Над лежащим неподалёку телом юноши-илота склонился Архипп.

— Наповал, — юноша вскинул голову. — Кто они?

— Догадайся, — бинтовал Лисикл руку полоской ткани, оторванной от хитона убитого, — у илота, с которым ты пробовал состязаться в борьбе, был сын. У того, второго, тоже. Ночью щенки избежали встречи с нами, так прибежали сейчас. Вот первый, другого добивает Килон.

— Догнал? — спросил ирен подошедшего Килона, с насмешкой глядя на его разбитое лицо.

Килон угрюмо кивнул.

— И убил?

Новый кивок, правда, не совсем уверенный.

— Меч!

Покачивая головой, скривив губы, рассматривал чистый клинок.

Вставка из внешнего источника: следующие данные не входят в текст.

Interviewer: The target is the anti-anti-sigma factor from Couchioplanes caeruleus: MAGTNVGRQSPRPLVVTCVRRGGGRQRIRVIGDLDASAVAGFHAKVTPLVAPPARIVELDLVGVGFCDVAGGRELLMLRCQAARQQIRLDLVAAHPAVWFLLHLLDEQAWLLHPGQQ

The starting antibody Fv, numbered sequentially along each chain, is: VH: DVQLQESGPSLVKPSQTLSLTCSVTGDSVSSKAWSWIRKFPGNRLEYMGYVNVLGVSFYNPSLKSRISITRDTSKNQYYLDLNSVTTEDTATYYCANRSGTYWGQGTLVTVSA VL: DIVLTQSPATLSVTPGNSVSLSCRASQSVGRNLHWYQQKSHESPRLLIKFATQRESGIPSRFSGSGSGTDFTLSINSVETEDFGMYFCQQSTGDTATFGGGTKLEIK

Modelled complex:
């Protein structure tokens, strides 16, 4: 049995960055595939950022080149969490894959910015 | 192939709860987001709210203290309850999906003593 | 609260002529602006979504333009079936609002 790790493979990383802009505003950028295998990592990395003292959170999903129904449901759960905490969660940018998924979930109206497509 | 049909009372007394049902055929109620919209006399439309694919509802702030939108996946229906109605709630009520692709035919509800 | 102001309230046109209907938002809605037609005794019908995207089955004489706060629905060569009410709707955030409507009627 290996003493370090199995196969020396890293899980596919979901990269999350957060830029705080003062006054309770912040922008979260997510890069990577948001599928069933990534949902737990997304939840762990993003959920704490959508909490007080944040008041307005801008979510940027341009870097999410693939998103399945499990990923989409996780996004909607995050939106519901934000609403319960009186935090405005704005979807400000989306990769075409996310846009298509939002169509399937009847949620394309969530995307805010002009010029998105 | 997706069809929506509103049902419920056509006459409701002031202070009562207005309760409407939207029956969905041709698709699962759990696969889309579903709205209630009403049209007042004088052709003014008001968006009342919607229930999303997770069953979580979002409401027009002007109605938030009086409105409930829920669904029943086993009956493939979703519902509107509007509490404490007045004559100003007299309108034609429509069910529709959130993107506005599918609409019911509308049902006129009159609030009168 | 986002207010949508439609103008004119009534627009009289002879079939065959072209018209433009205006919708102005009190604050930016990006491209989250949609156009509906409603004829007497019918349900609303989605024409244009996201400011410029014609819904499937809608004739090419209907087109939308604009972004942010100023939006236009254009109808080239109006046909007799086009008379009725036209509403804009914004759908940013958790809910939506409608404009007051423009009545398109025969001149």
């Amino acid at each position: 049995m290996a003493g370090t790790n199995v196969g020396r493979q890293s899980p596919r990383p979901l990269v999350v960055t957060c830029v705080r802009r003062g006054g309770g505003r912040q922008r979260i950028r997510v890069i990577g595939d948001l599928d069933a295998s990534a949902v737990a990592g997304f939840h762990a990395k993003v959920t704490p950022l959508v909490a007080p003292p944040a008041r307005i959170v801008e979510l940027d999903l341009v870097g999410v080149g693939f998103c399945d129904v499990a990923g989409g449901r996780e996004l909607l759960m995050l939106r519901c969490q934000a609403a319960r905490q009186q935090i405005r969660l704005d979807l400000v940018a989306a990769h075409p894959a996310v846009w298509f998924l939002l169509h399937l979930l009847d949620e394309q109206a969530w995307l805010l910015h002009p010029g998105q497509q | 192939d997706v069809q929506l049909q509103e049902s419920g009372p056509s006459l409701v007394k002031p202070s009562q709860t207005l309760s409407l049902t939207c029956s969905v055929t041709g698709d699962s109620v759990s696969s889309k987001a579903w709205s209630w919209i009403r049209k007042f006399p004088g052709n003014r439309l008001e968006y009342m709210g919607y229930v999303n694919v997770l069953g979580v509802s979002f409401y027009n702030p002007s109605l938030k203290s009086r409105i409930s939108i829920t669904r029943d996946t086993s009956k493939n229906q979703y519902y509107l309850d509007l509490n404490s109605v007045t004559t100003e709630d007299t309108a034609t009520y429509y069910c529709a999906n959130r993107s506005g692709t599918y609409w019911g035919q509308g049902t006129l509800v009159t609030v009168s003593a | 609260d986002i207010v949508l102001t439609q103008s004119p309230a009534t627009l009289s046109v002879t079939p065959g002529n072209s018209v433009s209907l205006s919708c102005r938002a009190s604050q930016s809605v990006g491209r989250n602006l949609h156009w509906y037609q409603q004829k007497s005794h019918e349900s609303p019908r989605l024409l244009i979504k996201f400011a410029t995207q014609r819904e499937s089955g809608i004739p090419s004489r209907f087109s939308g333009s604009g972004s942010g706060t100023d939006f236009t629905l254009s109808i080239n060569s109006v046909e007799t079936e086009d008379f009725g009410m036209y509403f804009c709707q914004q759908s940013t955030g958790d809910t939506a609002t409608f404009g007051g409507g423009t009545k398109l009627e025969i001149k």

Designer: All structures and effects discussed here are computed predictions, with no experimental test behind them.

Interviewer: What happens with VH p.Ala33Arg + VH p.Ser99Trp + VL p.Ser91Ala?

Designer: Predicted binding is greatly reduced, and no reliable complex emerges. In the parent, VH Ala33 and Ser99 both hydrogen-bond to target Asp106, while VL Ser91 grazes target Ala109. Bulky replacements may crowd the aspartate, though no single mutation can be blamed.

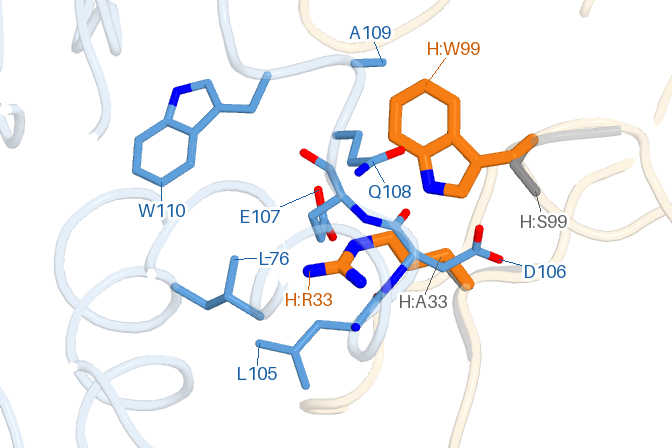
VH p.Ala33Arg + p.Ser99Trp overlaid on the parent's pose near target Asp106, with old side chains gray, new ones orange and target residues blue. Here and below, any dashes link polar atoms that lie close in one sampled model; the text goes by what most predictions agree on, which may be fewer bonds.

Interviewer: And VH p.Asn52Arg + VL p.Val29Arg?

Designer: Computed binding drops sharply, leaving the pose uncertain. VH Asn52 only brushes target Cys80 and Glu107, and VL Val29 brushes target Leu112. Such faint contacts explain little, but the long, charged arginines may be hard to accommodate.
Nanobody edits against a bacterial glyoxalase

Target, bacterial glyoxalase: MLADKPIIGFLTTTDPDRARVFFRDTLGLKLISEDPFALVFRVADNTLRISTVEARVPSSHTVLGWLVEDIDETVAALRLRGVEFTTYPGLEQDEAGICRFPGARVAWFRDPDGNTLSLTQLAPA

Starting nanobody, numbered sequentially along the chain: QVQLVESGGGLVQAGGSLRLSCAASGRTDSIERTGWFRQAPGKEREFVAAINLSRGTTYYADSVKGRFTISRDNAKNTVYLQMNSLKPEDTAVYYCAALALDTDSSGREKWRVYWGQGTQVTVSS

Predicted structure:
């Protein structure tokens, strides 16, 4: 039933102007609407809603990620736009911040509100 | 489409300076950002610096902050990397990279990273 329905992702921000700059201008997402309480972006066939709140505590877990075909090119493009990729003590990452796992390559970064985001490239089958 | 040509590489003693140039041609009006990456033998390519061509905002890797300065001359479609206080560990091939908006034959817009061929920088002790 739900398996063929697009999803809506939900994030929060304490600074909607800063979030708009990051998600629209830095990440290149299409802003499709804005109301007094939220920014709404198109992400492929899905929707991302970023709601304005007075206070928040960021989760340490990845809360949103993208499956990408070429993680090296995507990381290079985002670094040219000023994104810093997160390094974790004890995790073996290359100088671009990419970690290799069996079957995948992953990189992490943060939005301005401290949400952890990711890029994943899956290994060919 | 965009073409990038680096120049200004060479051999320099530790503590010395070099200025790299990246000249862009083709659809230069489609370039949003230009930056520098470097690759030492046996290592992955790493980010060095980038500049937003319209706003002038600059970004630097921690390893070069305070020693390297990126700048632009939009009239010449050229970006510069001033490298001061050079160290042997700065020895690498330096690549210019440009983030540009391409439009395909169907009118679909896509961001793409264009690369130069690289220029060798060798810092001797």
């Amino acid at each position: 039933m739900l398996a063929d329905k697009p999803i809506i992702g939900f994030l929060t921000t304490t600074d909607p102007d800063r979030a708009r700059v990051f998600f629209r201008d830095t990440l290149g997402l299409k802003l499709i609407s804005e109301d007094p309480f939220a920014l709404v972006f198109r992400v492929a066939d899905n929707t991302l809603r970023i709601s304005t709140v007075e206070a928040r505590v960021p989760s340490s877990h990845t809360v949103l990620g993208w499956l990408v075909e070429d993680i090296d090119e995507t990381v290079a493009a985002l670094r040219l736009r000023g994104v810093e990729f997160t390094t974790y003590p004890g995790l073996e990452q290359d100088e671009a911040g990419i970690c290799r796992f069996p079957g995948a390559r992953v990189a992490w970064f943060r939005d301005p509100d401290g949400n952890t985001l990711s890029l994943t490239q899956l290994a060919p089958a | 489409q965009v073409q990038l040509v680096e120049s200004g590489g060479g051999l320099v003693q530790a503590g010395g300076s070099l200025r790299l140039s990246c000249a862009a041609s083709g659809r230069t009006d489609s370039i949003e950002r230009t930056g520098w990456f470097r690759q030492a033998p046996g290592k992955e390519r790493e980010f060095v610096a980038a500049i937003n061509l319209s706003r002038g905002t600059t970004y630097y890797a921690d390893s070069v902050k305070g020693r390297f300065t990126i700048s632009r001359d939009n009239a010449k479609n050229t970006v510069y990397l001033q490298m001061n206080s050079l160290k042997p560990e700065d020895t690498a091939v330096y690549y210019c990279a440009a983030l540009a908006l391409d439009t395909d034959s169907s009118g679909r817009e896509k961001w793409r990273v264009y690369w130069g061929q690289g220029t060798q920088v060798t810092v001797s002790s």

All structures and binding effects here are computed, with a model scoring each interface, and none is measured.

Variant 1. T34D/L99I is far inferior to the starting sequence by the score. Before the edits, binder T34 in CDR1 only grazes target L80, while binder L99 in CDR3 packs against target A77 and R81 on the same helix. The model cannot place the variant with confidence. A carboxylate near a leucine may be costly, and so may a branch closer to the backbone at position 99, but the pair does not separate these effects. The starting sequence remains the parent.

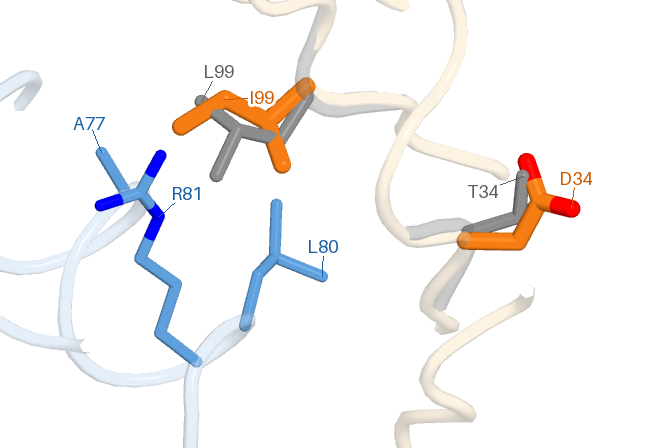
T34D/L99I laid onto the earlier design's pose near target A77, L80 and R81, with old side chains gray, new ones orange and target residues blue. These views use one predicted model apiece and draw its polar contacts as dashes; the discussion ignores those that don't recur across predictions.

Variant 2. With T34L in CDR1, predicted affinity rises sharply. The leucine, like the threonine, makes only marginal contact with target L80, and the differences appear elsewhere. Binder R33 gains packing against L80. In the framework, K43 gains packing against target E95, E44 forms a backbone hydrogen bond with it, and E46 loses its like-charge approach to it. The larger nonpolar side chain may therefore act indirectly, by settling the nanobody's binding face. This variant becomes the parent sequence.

— Ты задушил его голыми руками? Правильно! Нечего из-за такого пачкать оружие! Чем он тебя так? Кулаками? Крепкий парень, наверное, тебе пришлось хорошо потрудиться.

Килон молчал.

— Не всегда бывает легко справиться с врагом. Ты имел дело с почти ещё ребёнком. Противник Архиппа был куда сильней. Другой илот оказался настоящим воином. Вот почему самые смелые из вас, — подчеркнул Лисикл, — унесли на себе следы схватки. Так я и доложу педоному Гестиею.

Лисикл нагнулся, рванул хитон несчастного Состена, смочил оторванный кусок водой из фляги:

— Возьми, уйми кровь. Идём.

На ходу искоса поглядывал на Килона: тот всхлипывал, прижимая к разбитому лицу влажную ткань. В конце концов, все выходки юноши за прошедшие сутки объясняются только чувствами к нему, Лисиклу... Притянул его к себе, обняв за плечи; укрощённый любимец восторженно поскуливал, как обласканный хозяином щенок.

...Пробежав полторы-две сотни шагов, Ксандр резко свернул с дороги. Тугие ветви вечнозелёных кустарников больно хлестали, царапали тело, рвали хитон. Затем стало легче — пространство меж старыми грабами было свободно от цепкой поросли. Мальчик уже осознал, что погони нет, но заставить себя перейти на шаг не мог.

Споткнувшись о корень, упал, выставив вперёд ладони, перекатился через бок и оказался в выемке, заполненной жухлыми листьями. Присел, часто дыша, не чувствуя боли в ушибленном локте. По мере того как дыхание восстанавливалось, сознание необратимости потерь вошло в сердце глубокой пронзительной болью, заставив сжаться в комок и забиться в судорожных рыданиях.